Fry’s Electronics: How this tech retailer has survived the fall of brick-and-mortar

Fry's Electronics in San Jose
The Fry’s Electronics location in San Jose, California, is loosely modeled after a Mayan temple. Source: Paul Sullivan/Flickr

Before Amazon.com (AMZN), there was Fry’s Electronics.

The 32-year-old retailer, which peddles electronics at 34 stores in the US, remains a quaint holdout in an era when e-commerce rules and orders can arrive in hours by drone.

Fry’s locations, mostly in California, lack the gorgeous austerity of an Apple (AAPL) store. Its website is a straightforward grid of product ads filled with what appears to be old-school Microsoft Word clip art.

Yet Fry’s has succeeded where now-defunct competitors like Circuit City and CompUSA have failed. Just this week, electronics retailer hhgregg filed for bankruptcy amid declining sales.

But, unlike hhgregg, Fry’s serves up a deep inventory of tech products that goes beyond mass-market items. Sure, Fry’s sells HDTVs and digital cameras, but it also caters to the hardcore tech hobbyist who wants to pick and choose the parts to build an entire personal computer down to that seventh-generation Intel Core i5-7500 processor.

Fry’s has what Best Buy doesn’t

“Best Buy only sells a small selection of expensive goods that are mostly low-grade,” says TJ Pallas, a 30-year-old hardware developer and tech producer who splits his time between Chicago and Dallas and often travels for work. “Fry’s is real electronics. I can build new things from parts from Fry’s. If I’m working on site, I usually need something way sooner than a truck can get it.”

The Fry’s Electronics location in San Marcos, California. (Flickr / Joe Wolf)
The Fry’s Electronics location in San Marcos, California. (Flickr / Joe Wolf)

Sure, Pallas could shop on Amazon. But for the specialized hardware he’s looking for, he’s skeptical about shopping online.

“There’s also something to be said for holding and looking at a thing before it gets integrated into a system. If we order the wrong thing off Amazon, we could be hosed. ‘Go to Fry’s and get exactly this and get back here,’ is pretty bulletproof,” he said.

Yahoo Finance spoke to several shoppers in the San Francisco Bay Area who were drawn to the chain’s quirky store designs, each of which sports a different theme. The San Jose location, for example, is loosely modeled after a Mayan temple, replete with corridors and arches inside. The Palo Alto store channels the Wild Wild West with spoked wagon wheels, faux railroad tracks and a restaurant inside called the Iron Tail Café.

“It’s more playful,” explained Patrick Chung, a Palo Alto–based venture capitalist who loves the “cowboy” vibe of his local Fry’s. “It feels like a mom-and-pop, not a corporate conglomerate.”

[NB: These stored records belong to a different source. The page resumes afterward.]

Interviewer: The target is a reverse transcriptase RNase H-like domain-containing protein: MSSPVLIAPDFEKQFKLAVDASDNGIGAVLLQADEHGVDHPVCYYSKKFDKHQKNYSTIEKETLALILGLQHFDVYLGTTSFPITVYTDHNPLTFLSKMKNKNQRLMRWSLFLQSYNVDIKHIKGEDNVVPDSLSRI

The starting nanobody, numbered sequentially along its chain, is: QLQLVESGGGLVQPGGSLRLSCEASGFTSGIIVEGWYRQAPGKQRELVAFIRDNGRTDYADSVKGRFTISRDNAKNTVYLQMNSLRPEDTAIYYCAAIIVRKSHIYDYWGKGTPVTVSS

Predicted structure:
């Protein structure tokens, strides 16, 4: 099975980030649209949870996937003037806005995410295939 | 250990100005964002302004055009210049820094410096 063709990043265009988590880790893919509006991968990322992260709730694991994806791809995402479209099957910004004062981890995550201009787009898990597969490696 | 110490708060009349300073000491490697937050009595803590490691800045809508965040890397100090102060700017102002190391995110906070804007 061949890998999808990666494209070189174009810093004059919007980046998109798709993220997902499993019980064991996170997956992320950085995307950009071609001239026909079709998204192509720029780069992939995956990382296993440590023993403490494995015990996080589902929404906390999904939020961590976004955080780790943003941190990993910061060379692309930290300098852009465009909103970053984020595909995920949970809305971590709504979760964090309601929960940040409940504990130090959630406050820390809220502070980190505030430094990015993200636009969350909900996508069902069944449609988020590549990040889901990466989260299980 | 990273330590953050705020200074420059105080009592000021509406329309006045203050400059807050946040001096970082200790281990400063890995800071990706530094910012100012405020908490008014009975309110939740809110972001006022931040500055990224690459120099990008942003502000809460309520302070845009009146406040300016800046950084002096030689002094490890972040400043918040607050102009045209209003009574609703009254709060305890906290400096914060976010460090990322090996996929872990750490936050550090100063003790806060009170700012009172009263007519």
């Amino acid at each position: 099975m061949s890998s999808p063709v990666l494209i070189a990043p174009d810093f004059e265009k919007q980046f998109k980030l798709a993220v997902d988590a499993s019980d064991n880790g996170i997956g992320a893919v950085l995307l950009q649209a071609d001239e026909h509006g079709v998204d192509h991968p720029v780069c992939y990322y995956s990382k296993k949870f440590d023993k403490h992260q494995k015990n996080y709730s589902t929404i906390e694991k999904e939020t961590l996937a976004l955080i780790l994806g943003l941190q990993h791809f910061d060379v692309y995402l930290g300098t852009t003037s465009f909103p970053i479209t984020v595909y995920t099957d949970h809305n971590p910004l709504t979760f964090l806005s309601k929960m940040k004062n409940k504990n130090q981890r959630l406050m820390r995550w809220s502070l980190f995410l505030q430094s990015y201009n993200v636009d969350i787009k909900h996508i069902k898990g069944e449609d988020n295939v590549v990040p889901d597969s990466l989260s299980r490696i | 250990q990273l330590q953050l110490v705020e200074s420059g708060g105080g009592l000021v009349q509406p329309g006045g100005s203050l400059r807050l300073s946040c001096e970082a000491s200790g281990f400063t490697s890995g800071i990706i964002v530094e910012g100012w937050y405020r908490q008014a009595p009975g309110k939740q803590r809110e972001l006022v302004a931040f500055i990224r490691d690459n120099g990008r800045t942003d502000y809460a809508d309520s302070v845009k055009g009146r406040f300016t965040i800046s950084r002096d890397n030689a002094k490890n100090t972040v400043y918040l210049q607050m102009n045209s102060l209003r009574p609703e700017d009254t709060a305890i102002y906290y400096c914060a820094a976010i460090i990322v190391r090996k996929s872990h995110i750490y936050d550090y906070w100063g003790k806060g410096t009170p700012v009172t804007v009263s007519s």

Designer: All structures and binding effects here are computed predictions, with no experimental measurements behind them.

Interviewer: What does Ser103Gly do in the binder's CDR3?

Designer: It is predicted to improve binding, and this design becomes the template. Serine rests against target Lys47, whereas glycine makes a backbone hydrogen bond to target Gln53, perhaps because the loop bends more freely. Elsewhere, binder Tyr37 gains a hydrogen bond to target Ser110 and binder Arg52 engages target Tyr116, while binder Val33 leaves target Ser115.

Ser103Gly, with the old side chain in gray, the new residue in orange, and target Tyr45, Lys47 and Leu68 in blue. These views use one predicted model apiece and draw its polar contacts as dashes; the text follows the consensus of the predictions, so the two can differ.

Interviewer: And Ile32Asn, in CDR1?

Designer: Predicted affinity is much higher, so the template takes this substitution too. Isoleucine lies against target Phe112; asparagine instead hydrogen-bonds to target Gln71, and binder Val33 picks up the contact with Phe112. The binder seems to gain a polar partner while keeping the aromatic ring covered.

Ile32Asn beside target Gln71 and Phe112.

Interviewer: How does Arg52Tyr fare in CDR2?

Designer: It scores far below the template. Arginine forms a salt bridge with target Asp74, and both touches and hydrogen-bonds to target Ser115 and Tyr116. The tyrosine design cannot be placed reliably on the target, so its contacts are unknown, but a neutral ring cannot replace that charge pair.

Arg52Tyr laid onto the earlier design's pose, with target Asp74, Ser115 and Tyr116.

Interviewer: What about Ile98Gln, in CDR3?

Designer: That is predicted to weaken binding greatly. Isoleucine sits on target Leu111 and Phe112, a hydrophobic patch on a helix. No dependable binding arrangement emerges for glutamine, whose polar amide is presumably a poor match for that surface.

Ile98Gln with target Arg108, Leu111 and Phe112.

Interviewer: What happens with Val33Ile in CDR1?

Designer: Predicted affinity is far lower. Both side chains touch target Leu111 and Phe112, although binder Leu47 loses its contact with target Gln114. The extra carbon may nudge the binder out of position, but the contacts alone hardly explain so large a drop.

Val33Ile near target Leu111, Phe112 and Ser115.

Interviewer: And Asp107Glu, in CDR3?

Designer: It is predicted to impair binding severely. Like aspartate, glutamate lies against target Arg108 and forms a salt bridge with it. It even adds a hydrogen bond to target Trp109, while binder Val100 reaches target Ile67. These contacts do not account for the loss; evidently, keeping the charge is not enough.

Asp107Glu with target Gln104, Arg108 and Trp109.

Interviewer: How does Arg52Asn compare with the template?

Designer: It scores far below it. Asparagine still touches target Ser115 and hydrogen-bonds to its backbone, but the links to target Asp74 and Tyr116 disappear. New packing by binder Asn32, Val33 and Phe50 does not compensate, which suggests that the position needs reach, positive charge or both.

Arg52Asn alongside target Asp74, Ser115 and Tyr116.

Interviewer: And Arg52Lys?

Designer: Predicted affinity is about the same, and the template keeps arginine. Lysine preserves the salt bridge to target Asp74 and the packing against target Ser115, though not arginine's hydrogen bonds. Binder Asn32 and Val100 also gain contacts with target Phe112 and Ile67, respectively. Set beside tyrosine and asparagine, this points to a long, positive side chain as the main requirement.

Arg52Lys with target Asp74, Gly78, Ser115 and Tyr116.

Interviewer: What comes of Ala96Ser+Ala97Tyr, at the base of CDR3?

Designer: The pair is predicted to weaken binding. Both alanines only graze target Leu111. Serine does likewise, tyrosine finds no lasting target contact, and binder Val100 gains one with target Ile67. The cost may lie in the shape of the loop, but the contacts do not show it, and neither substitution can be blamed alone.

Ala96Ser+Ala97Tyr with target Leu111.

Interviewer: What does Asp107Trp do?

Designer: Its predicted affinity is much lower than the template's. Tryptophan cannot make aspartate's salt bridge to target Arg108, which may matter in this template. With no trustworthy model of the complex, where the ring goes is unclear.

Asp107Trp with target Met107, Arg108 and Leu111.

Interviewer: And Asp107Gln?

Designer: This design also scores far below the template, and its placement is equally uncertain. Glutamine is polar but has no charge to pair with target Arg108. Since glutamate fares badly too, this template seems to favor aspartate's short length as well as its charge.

Lauren Hockenson, a social media manager at a San Francisco LGBTQ bar, shops at Fry’s not only for that playful vibe, but also for its deep-pocket discounts. “It’s an experience, and they actually do a really good job honoring discounts,” she said. “That’s how I saved so much money buying headphones: Amazon had a daily deal, and I got my headphones for $60 off the price at Fry’s. Pretty awesome.”

Hockenson and her boyfriend Jordan, a writer for the tech site VentureBeat, also purchased all the parts they needed last year to build a custom personal computer swift enough to work with the Oculus Rift virtual reality headset.

A survivor in the age of Amazon

Surprisingly, Fry’s Electronics continues to perform well in the age of Amazon. The brick-and-mortar chain, which did not respond to Yahoo Finance’s request for comment, reported $2.15 billion for its fiscal 2015 revenues.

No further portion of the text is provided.